One of the men looked from Kat to her pistol. Finally, he moved back into position and helped ease Stew over to his side.
Kat inhaled sharply and slid her hand underneath the blood-soaked shirt to Stew’s back. She immediately felt a ruinous mess. The exit wound was a crater nearly as wide as her hand. She felt slick chunks of tattered flesh interspersed among broken pieces of bone. Nobody can survive this. “Ease him back down,” she ordered. She pointed at her helper with a hand now covered in a glove of scarlet. “Take your shirt off and put direct pressure to his chest. Someone else use their shirt as a pillow for him.”
Kat leaned over the fallen man and peered into his eyes. Already, Stew’s face was growing slack and his eyes were glazed. “Stew,” she said, “I think it went in and out. It’s not bad at all. We’ll get you some pain medicine and you just relax, alright?” She forced a smile to her face. “We’ll take good care of you so just rest. I’m going to get Maggie and she’s going to treat you.”
The man reached up and gave her hand a grateful squeeze. His weak smile revealed bloody teeth.
Kat stood up and addressed the shirtless man who was folding his garment under Stew’s head. “Go to the clinic. Second jar on the top shelf. Mix a spoonful of the white powder in the jar with water and have him drink it.” She looked at the group as a whole. “Where did they take Doctor Reynolds?”
The man who had been the first to speak pointed north.
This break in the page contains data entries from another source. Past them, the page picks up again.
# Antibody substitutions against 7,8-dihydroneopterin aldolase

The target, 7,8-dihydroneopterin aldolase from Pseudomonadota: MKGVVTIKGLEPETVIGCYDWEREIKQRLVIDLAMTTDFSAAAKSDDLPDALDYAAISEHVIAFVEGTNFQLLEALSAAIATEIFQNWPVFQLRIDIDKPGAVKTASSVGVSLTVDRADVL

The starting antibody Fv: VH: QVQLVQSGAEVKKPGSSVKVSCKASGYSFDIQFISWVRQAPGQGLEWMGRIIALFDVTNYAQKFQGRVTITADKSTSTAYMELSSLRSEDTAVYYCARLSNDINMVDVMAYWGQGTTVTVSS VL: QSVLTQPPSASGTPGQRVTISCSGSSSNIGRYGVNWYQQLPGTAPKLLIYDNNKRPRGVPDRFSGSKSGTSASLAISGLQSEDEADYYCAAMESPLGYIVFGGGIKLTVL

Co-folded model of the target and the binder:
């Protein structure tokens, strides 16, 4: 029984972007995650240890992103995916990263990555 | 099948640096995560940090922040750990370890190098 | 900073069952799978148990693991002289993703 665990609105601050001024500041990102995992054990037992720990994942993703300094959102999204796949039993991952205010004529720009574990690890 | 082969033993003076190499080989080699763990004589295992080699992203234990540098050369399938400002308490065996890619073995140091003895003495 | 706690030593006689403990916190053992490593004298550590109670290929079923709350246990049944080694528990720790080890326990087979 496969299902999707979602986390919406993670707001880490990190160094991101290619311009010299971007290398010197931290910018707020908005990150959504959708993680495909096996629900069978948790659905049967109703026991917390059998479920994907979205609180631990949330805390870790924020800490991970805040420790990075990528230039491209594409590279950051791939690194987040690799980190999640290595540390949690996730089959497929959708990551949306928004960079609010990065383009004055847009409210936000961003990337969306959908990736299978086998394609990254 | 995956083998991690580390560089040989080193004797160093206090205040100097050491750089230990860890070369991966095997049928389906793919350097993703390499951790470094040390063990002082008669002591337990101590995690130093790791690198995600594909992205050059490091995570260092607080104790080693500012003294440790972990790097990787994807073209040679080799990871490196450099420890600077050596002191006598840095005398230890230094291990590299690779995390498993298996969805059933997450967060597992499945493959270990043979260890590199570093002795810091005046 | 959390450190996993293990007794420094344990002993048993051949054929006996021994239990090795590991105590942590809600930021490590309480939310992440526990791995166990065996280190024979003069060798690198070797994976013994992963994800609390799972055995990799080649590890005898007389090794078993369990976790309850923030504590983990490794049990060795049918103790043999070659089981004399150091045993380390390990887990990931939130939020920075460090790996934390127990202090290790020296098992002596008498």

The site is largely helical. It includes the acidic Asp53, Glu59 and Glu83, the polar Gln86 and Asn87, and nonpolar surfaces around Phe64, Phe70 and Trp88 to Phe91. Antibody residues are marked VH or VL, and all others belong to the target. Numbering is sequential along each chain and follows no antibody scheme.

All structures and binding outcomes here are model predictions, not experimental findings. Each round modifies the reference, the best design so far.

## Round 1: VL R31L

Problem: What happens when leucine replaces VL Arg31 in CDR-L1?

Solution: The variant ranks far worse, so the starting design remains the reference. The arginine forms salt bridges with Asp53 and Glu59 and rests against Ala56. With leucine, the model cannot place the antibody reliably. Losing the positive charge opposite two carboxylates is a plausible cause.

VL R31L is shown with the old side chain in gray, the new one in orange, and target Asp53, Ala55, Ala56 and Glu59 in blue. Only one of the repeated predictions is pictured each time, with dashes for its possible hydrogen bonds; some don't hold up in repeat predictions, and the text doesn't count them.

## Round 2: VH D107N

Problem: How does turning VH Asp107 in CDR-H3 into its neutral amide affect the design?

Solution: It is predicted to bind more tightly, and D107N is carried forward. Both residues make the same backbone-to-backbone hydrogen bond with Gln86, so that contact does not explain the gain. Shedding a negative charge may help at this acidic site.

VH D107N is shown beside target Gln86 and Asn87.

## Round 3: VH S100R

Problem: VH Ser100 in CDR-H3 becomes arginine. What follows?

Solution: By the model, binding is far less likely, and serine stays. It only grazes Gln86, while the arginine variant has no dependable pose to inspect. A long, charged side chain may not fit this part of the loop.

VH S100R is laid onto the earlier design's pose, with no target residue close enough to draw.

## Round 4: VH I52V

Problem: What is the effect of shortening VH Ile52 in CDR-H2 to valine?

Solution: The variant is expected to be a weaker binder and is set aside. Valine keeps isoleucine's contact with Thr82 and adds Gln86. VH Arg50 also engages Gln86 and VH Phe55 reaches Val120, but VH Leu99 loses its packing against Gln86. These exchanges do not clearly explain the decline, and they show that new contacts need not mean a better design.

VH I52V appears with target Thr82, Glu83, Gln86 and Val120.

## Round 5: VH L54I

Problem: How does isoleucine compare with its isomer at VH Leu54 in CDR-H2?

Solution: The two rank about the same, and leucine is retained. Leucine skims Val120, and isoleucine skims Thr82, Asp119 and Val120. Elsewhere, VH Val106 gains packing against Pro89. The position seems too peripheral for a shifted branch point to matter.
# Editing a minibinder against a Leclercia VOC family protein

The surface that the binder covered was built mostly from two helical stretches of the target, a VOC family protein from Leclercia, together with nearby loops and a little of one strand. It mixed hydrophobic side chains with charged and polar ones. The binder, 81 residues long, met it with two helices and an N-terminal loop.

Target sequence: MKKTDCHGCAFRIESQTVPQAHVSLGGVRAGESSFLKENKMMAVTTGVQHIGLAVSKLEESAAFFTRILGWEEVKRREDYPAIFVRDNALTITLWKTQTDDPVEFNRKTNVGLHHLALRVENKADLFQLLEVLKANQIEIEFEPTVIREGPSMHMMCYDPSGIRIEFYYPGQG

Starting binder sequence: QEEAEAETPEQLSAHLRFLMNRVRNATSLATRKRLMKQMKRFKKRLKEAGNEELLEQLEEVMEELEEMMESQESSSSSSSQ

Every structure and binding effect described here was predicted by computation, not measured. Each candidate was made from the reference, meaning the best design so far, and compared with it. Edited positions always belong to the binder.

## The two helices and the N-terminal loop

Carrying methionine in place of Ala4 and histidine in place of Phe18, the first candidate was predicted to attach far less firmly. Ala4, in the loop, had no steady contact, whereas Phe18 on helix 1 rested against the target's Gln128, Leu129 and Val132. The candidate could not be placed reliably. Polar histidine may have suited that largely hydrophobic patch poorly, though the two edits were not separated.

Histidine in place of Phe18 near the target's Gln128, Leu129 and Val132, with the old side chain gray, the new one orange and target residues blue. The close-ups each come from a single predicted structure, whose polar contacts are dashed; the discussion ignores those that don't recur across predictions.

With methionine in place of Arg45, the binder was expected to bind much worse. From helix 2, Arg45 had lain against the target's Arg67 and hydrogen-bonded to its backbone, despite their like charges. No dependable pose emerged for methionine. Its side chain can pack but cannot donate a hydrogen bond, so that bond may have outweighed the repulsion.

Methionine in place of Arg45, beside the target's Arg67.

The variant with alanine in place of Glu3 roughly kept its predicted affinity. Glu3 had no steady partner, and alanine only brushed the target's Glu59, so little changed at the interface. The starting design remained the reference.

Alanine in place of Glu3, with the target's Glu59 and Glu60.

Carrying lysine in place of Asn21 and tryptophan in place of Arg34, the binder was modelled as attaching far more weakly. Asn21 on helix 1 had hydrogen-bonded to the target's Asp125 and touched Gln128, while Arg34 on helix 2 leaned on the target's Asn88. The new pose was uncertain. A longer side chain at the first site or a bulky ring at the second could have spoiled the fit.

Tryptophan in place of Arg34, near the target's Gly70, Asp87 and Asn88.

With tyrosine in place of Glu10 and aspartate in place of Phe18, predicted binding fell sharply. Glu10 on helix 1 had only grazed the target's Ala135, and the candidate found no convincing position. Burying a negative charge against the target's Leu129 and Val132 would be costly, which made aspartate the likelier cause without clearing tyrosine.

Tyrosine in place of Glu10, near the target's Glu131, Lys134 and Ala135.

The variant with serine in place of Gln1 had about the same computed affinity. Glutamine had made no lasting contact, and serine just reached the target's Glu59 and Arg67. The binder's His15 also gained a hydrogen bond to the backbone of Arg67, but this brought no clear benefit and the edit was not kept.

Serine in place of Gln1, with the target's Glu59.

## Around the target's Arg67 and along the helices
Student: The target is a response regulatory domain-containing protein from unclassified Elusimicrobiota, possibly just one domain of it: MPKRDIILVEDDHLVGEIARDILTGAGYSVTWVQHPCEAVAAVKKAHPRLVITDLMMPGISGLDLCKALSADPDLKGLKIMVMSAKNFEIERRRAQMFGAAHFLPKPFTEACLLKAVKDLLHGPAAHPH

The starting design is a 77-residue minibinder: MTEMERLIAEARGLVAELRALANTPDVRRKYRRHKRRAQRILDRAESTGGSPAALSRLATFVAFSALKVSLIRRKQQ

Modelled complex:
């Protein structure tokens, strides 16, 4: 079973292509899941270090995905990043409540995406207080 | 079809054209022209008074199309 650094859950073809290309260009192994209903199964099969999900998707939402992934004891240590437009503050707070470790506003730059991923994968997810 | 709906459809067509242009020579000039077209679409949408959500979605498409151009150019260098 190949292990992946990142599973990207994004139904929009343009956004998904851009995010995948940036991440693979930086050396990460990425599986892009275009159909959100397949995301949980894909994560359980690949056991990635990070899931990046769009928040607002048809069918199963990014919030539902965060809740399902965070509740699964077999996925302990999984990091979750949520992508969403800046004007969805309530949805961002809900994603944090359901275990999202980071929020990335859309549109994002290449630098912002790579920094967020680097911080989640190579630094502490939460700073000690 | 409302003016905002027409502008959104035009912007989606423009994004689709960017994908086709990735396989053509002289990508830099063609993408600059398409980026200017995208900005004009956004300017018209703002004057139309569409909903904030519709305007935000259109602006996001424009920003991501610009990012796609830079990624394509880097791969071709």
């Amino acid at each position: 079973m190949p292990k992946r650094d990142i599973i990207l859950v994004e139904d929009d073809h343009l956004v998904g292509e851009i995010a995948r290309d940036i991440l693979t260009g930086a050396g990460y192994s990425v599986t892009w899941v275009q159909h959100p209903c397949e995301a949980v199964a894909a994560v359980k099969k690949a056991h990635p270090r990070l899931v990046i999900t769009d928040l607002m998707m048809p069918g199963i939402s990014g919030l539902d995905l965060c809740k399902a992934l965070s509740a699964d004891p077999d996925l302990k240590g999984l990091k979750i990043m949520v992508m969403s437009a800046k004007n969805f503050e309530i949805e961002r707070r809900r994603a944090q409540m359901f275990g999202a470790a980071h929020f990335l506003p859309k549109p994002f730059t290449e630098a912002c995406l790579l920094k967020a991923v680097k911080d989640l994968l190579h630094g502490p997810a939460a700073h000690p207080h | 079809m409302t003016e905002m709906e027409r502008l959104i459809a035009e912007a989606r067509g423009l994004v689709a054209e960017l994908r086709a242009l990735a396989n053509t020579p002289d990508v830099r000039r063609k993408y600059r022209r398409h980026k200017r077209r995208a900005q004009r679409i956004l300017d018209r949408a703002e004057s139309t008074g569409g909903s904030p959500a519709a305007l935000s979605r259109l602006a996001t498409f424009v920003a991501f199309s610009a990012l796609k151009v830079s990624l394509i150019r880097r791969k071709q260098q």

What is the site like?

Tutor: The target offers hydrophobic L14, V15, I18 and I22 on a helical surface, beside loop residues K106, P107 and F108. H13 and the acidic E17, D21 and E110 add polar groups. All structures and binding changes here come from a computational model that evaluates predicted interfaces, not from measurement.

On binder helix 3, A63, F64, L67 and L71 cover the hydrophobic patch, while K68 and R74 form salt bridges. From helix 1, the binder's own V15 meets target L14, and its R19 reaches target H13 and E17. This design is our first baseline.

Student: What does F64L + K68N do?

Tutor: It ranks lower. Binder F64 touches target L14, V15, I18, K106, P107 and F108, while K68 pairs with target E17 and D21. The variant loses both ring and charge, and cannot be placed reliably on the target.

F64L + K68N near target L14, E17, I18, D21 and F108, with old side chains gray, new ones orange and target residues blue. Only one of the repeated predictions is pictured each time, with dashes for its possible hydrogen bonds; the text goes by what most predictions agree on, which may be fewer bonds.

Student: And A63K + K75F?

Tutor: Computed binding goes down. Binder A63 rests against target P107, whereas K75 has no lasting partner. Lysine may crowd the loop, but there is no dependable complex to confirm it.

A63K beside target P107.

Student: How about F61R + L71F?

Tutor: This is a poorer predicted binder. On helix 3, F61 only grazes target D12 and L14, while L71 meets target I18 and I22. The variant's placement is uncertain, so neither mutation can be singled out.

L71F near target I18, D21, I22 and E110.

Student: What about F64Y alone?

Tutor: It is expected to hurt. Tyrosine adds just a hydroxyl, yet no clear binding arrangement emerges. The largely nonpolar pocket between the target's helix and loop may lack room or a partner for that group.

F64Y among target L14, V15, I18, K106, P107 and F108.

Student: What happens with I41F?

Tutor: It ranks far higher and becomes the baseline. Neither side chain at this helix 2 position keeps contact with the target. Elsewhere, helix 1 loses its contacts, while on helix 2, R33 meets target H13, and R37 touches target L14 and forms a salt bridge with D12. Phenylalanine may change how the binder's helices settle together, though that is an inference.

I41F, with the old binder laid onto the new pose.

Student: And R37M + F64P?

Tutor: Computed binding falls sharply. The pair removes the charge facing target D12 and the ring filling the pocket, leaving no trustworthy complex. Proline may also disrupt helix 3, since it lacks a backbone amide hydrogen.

Kat took a final look at Stew and ran after the only person she might yet be able to help.
She reached the next intersection and searched the street for clues. The cross-lane was a minor one with carts that mostly sold scrap for recyclers. Kat peered down the narrow side street. On the west side, a lit fire barrel rested in the middle of the lane. A group of four vendors were hiding around their carts.
Kat brandished her pistol. “Which way did they go?” she demanded with a voice full of authority.
A child behind a wheel pointed further north.
Kat resumed her run. The crunching of the dirt beneath her shoes mixed with the sound of her labored breathing. Each footstep threw tiny clouds of dust. She raced past Jacob’s water well. The rhythmic sounds of her footfalls quickened when she heard the growing whine of aircar turbines ahead. Ignoring the throbbing in her side, she pumped her arms faster as she dashed for the next corner. The overpressure of the turbines catching and cycling fully to idle rebounded off the tin shacks down the street.
By the time Kat turned the corner, the vehicle was already airborne. Dust and debris expanded in a cloud of mayhem as the thrust punished the side street. Standing at the perimeter of the downblast, Kat felt her long hair flow wildly behind her like a storm siren in a gale. She raised her weapon to eye level but kept her finger off the trigger. The aircar rose above the rooftops of the market and rotated ninety degrees, toward Waytown. Its front dipped slightly and began to push forward.
Kat’s pistol tracked the car throughout its egress but she felt her shoulders slump. Save your shots. The flechette rounds will spread out so much that you may not even hit the damned thing. She growled silently in defeat as the vehicle continued to gain speed and roared from her sight.
She stood motionless, staring at the dark market’s pitiful skyline and listening to the fading noise of the turbines. When the silence of the night returned, she spun in a half-circle and marched back down the street. The red-shirted woman’s words played inside her mind: “Once we get her back to the convention hall, I won’t need to be as gentle.”
“It’s not over,” Kat promised coldly to the stagnant air. “Not by a longshot.”